Problem
With the pictures removed, reproduce exactly the lines from the one that contains "Prediction: It is" through the last line of the entries below.

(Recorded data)

※

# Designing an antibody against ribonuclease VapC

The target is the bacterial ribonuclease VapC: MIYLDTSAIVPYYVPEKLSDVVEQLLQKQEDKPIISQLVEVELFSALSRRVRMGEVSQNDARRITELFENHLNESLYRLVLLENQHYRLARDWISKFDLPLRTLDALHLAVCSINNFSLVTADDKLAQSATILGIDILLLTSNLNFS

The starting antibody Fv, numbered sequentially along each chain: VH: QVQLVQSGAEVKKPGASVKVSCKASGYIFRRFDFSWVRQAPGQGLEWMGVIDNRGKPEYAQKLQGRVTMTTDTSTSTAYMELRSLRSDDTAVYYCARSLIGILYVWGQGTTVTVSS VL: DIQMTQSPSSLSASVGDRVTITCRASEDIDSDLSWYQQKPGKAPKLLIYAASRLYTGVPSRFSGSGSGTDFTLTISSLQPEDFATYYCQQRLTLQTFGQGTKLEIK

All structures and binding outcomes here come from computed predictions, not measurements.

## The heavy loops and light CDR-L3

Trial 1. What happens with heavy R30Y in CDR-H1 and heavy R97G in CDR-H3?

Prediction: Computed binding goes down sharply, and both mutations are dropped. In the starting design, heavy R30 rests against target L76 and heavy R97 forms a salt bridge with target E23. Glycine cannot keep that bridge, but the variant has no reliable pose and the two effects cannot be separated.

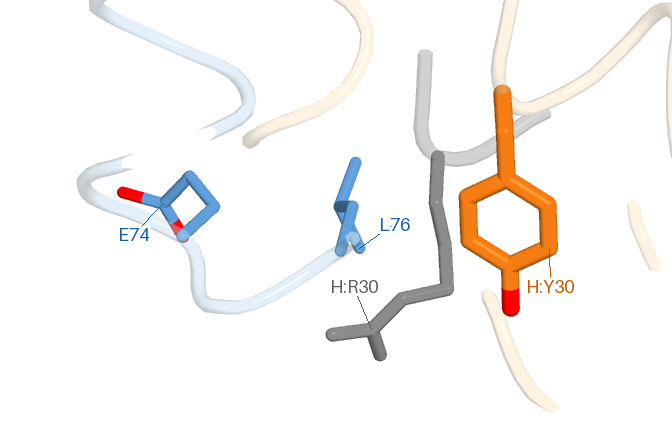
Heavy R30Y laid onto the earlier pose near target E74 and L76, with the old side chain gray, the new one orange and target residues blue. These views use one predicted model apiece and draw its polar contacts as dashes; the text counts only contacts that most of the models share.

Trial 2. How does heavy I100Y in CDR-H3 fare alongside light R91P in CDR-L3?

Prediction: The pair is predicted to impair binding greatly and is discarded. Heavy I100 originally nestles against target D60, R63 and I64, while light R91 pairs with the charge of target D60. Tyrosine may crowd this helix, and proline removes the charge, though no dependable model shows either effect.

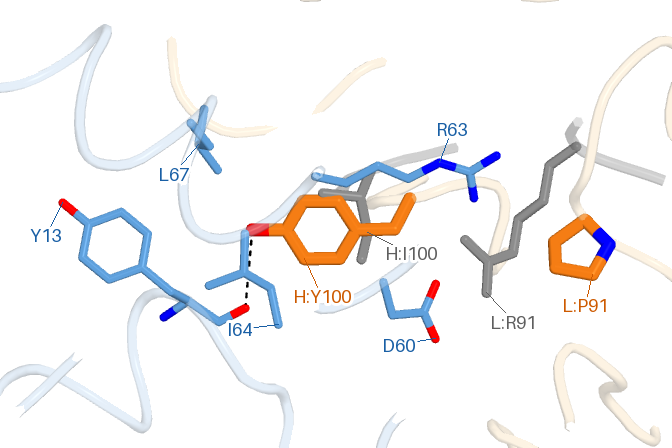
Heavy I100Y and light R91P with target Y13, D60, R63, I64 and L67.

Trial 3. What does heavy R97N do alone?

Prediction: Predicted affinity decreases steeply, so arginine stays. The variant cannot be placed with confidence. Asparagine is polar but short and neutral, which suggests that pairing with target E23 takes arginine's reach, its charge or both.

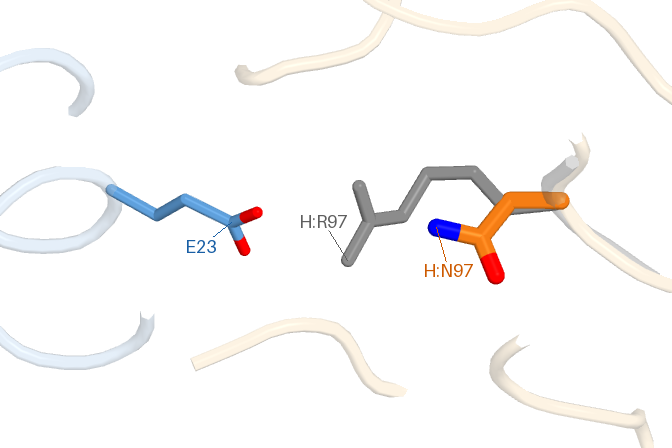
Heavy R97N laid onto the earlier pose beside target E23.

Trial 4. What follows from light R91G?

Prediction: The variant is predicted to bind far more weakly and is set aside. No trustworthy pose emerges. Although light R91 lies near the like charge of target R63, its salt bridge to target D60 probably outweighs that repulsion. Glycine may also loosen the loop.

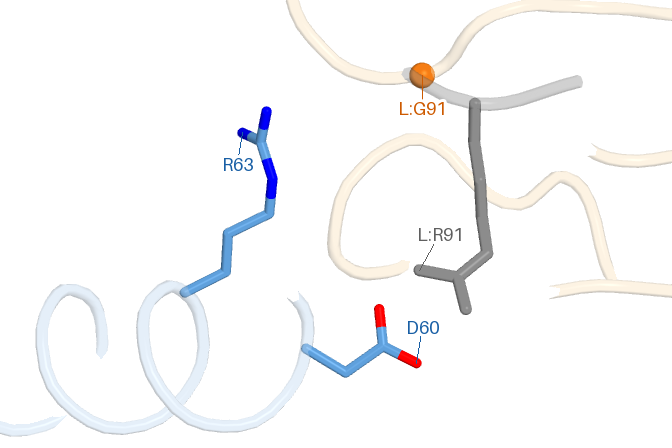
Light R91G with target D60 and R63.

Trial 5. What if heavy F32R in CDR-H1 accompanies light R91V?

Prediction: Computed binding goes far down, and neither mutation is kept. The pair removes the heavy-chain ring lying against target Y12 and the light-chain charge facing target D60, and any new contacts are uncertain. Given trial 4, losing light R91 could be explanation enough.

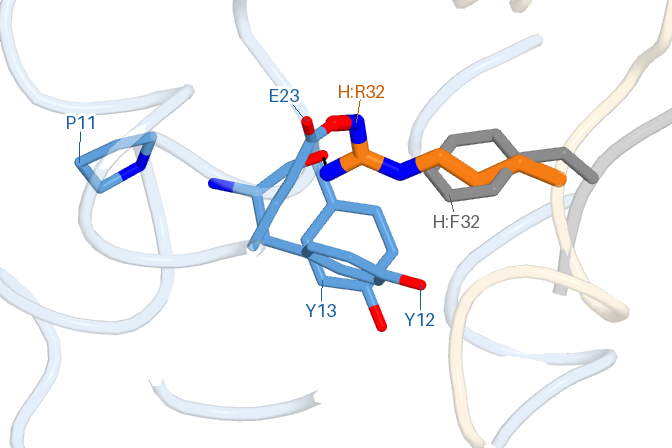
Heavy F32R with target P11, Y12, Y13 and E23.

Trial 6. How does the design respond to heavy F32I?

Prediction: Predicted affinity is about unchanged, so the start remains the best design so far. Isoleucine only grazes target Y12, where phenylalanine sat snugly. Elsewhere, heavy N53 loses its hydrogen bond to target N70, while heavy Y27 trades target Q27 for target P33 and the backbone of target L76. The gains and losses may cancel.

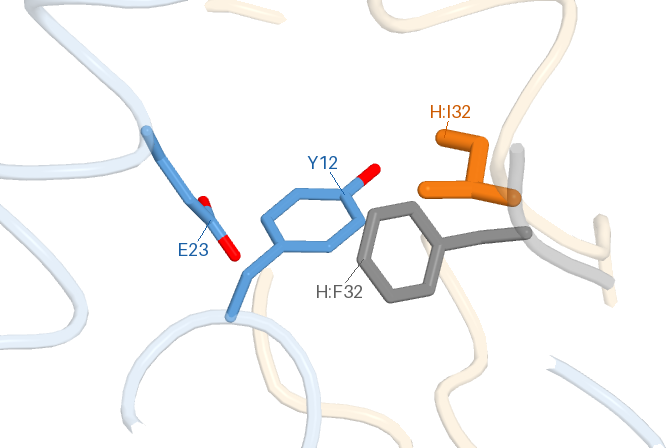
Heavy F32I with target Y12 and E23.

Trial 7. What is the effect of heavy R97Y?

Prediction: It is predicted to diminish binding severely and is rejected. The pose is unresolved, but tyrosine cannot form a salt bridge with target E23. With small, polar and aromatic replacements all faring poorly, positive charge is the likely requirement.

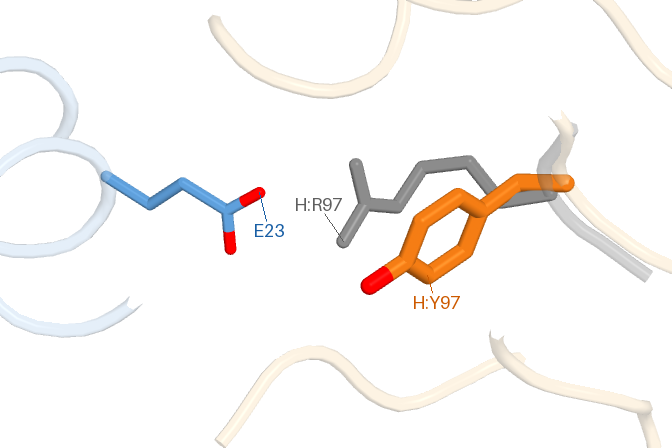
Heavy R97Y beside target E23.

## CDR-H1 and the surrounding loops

※

Answer to the problem
Prediction: It is predicted to diminish binding severely and is rejected. The pose is unresolved, but tyrosine cannot form a salt bridge with target E23. With small, polar and aromatic replacements all faring poorly, positive charge is the likely requirement.

Heavy R97Y beside target E23.

## CDR-H1 and the surrounding loops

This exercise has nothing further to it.